Mary Crebassa, VP of major accounts at LTN, which has aided in ATSC 3.0 deployment in 69 markets, notes that smaller broadcasters encounter financial obstacles that regulatory action could potentially alleviate. Crebassa expresses hope, “We’re hoping, with our fingers crossed, that the new administration will give us some guidance on when we need to cut over to ATSC 3.0. Will they subsidize the broadcasters for doing this, just like when we went from analog to digital, the government did subsidize some of it?”
For Digital Alert Systems, which provides emergency alert systems to a significant portion of U.S. television stations, current regulations have hampered the deployment of advanced alerting capabilities. Czarnecki clarifies, “To go to ATSC 3.0, you don’t have to change our equipment. If you want to do advanced emergency information, the software is already on all these devices. It just has to be enabled.”
Industry leaders stress the importance of coordinated efforts among broadcasters, technology vendors, and consumer electronics manufacturers as the FCC considers regulatory adjustments. Czarnecki emphasizes, “One thing I think that could greatly enhance the ATSC 3.0 project conservation is greater coordination across these various voices. Though they may have different business cases, different priorities for ATSC 3.0, there needs to be a greater common agenda.”
Schelle highlights the substantial technical progress achieved through past collaboration, stating, “There’s a lot of coordination and collaboration that’s been occurring amongst the ecosystem of players for six years now.” This collaboration has included interoperability testing, which Folliard describes as “tremendous learning opportunities.” He explains, “We hosted a bunch of manufacturers at our low power facility in Tallahassee where we could work with them, see what was working, tested on every different TV to see how the encoders worked. Sinclair has done a lot of that great work, too, with hosting these interops where you just get all the engineers together in a room, and you just start seeing what works.”
The regulatory discussion highlights the tension between voluntary market-driven approaches and government mandates. Czarnecki observes, “It’s a fascinating dynamic. We’ve got a pro-innovation and anti-regulatory administration, but now we’re asking for more regulation to free up innovation.”
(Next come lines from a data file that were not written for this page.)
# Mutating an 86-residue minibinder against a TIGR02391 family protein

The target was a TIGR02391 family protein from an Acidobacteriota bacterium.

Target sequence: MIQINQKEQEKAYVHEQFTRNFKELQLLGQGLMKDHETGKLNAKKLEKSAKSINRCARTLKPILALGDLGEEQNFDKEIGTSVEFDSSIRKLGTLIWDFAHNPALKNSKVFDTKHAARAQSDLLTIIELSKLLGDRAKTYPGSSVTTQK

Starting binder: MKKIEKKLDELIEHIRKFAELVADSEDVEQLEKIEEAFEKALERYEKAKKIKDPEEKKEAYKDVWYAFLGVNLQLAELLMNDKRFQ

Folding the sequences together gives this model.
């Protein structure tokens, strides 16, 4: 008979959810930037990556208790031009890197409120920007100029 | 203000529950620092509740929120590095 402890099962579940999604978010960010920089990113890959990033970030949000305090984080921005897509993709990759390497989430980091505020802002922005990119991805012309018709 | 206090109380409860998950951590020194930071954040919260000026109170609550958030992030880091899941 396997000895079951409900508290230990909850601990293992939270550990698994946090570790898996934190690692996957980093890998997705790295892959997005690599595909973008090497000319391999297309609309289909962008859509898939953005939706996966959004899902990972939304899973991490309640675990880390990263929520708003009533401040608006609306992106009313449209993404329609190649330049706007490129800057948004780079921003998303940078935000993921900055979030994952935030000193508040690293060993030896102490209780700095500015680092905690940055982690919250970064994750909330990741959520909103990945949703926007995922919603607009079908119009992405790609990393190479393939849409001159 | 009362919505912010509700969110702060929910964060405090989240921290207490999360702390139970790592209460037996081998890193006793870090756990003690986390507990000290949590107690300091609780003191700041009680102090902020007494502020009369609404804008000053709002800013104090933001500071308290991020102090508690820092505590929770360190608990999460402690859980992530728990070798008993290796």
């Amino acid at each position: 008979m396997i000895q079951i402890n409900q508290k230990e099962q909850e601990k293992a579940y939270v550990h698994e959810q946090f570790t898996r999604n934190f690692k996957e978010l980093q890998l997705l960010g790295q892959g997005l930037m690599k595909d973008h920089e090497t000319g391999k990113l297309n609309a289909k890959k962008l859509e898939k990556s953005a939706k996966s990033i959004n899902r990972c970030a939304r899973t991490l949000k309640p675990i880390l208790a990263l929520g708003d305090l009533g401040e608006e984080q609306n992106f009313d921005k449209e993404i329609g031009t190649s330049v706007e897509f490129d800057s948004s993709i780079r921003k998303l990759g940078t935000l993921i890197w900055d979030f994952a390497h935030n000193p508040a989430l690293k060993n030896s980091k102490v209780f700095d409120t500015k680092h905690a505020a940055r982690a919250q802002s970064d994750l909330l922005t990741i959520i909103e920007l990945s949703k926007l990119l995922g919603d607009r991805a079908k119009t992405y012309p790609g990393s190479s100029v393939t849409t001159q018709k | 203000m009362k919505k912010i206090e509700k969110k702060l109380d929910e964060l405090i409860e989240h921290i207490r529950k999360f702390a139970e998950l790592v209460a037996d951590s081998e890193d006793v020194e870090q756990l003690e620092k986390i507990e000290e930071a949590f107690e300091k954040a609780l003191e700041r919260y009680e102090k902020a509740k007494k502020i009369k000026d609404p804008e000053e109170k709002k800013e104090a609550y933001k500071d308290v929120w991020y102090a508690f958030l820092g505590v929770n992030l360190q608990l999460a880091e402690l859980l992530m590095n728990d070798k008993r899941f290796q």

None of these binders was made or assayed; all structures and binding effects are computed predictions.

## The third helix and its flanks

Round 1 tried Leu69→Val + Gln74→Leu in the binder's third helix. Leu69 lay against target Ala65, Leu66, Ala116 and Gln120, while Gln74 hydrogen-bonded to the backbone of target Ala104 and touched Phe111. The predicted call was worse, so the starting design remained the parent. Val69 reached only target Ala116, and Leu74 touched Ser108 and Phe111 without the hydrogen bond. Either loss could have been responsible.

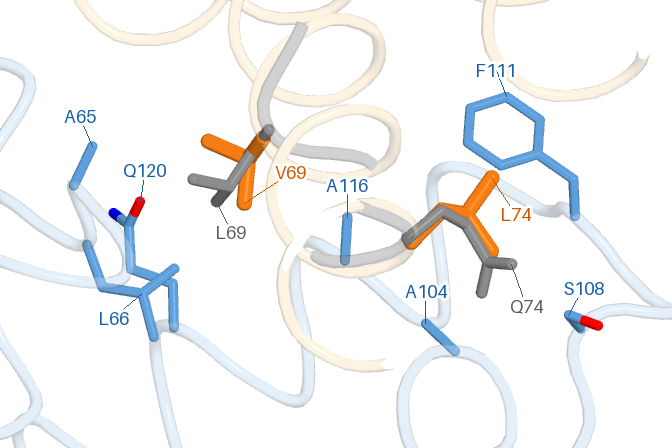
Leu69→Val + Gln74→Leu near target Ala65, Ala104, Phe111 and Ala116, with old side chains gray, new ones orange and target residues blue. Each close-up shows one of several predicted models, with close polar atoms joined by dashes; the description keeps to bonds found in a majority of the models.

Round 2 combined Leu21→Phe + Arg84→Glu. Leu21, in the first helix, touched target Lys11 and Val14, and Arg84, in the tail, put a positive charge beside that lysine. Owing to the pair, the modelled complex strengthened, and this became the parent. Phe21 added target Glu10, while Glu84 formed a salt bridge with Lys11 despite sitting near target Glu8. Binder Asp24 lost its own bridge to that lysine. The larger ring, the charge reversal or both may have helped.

Folliard makes a strong case for regulatory action: “If we are still broadcasting in ATSC 1.0 in five, 10 years, then we’ve got some issues, because our technology was developed in the late 80s. We need to modernize for the IP era that we’ve been in for the last 20 years.”
Schelle expresses optimism: “I’m excited about this year because we’ve got a favorable administration that will make some noise about a transition. And I think that’s really going to sort of put a lot of fuel into the rocket ship.”
As the FCC deliberates on the NAB petition, stakeholders in the broadcast industry eagerly await decisions that could finally establish the regulatory framework needed to finalize television's digital transformation.